#### What the exercise asks:
Lines in the entries below where the word "hydrophobic" shows up should each be copied.

#### Exercise materials:
>>>>>

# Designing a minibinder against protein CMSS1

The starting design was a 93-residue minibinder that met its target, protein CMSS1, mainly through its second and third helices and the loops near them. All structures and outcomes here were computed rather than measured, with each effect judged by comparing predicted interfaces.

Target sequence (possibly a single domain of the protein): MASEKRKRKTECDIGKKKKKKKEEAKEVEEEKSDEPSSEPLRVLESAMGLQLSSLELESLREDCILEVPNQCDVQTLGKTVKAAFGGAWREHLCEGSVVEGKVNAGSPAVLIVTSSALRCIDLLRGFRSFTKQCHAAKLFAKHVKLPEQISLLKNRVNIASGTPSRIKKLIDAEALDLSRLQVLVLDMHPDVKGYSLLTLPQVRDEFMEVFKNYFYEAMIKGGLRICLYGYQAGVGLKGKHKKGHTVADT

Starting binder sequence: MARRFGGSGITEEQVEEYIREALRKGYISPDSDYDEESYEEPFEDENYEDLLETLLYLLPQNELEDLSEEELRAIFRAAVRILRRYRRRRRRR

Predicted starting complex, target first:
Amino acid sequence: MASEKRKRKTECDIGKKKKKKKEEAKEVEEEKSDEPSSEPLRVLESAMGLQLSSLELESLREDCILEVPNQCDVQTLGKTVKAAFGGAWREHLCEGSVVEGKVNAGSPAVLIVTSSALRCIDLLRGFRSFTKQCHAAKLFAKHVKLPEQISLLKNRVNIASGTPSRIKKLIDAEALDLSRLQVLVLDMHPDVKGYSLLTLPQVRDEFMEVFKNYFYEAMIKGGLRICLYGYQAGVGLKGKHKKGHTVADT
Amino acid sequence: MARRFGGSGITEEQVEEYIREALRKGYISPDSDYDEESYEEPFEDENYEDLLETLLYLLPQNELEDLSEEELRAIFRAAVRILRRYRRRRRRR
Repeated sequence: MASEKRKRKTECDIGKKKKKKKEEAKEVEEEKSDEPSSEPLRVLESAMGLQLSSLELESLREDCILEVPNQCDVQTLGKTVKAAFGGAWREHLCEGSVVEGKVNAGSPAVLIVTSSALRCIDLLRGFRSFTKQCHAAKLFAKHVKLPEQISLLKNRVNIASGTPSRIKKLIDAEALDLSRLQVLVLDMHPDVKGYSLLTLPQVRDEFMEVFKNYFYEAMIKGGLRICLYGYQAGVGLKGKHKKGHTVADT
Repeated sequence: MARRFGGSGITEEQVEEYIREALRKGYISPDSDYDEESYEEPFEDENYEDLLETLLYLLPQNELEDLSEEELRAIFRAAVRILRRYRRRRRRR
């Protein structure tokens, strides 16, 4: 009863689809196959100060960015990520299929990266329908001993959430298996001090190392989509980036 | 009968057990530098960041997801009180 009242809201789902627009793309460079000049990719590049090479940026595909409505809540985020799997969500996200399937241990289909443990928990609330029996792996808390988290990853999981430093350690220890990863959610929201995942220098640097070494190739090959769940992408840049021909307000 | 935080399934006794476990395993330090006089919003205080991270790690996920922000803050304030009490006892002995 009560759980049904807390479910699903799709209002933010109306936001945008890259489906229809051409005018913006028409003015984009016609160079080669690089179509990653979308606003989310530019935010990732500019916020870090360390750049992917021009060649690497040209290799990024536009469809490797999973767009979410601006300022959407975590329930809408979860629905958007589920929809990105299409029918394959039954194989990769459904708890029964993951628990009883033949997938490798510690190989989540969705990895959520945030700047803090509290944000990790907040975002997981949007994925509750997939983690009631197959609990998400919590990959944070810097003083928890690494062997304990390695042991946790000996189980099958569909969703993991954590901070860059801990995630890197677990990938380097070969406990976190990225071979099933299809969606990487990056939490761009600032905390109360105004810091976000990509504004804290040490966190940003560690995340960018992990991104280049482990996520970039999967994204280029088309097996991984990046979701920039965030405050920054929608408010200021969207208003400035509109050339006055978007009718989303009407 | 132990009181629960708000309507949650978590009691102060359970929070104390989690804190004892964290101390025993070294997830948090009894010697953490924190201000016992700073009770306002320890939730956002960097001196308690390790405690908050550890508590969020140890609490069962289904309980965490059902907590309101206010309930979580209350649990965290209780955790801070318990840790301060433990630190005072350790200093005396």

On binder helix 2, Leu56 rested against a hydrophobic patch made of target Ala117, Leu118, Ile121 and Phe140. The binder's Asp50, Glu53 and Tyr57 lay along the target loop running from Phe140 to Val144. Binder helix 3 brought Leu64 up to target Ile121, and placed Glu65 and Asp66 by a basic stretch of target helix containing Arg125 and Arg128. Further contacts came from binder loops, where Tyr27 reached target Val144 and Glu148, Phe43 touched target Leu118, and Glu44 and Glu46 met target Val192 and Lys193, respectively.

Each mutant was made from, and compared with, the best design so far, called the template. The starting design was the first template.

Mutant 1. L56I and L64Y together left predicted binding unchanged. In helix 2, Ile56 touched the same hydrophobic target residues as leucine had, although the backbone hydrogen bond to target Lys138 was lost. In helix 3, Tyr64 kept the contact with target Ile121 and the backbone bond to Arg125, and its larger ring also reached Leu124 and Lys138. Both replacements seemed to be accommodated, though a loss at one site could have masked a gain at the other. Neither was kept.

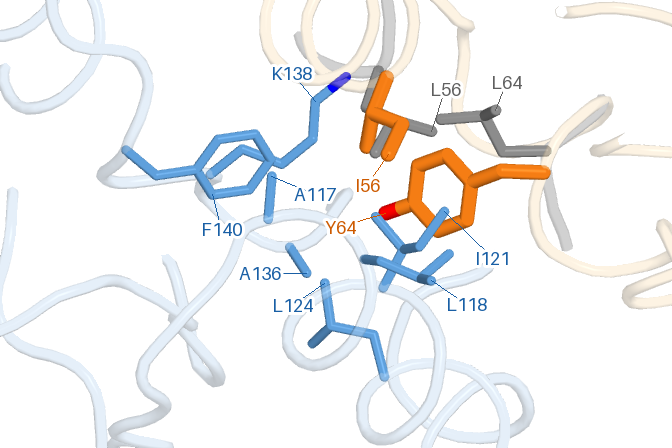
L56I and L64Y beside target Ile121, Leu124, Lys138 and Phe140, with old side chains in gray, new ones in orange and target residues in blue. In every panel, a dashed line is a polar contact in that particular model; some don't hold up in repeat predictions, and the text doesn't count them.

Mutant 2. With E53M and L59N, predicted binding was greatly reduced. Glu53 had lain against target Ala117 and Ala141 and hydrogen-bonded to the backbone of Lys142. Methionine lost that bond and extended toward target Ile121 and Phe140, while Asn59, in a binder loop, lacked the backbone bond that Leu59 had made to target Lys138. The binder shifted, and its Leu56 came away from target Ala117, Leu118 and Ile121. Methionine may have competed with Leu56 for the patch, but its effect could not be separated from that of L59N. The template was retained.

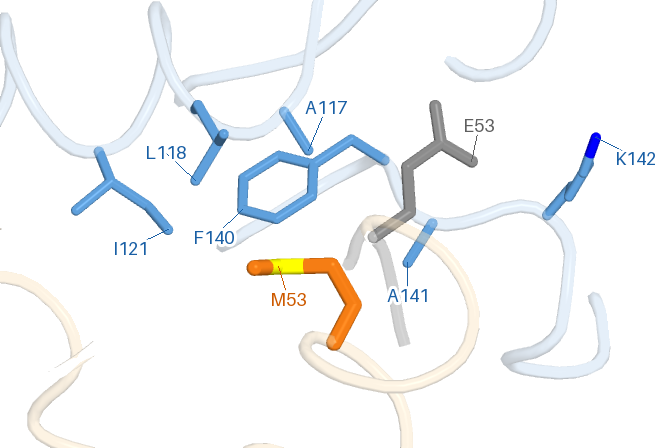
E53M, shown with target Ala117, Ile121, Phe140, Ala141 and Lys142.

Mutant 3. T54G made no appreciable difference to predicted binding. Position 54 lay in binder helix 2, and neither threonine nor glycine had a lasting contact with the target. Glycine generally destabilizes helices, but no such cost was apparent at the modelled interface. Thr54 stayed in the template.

<<<<<

#### Reply to the task:
On binder helix 2, Leu56 rested against a hydrophobic patch made of target Ala117, Leu118, Ile121 and Phe140. The binder's Asp50, Glu53 and Tyr57 lay along the target loop running from Phe140 to Val144. Binder helix 3 brought Leu64 up to target Ile121, and placed Glu65 and Asp66 by a basic stretch of target helix containing Arg125 and Arg128. Further contacts came from binder loops, where Tyr27 reached target Val144 and Glu148, Phe43 touched target Leu118, and Glu44 and Glu46 met target Val192 and Lys193, respectively.
Mutant 1. L56I and L64Y together left predicted binding unchanged. In helix 2, Ile56 touched the same hydrophobic target residues as leucine had, although the backbone hydrogen bond to target Lys138 was lost. In helix 3, Tyr64 kept the contact with target Ile121 and the backbone bond to Arg125, and its larger ring also reached Leu124 and Lys138. Both replacements seemed to be accommodated, though a loss at one site could have masked a gain at the other. Neither was kept.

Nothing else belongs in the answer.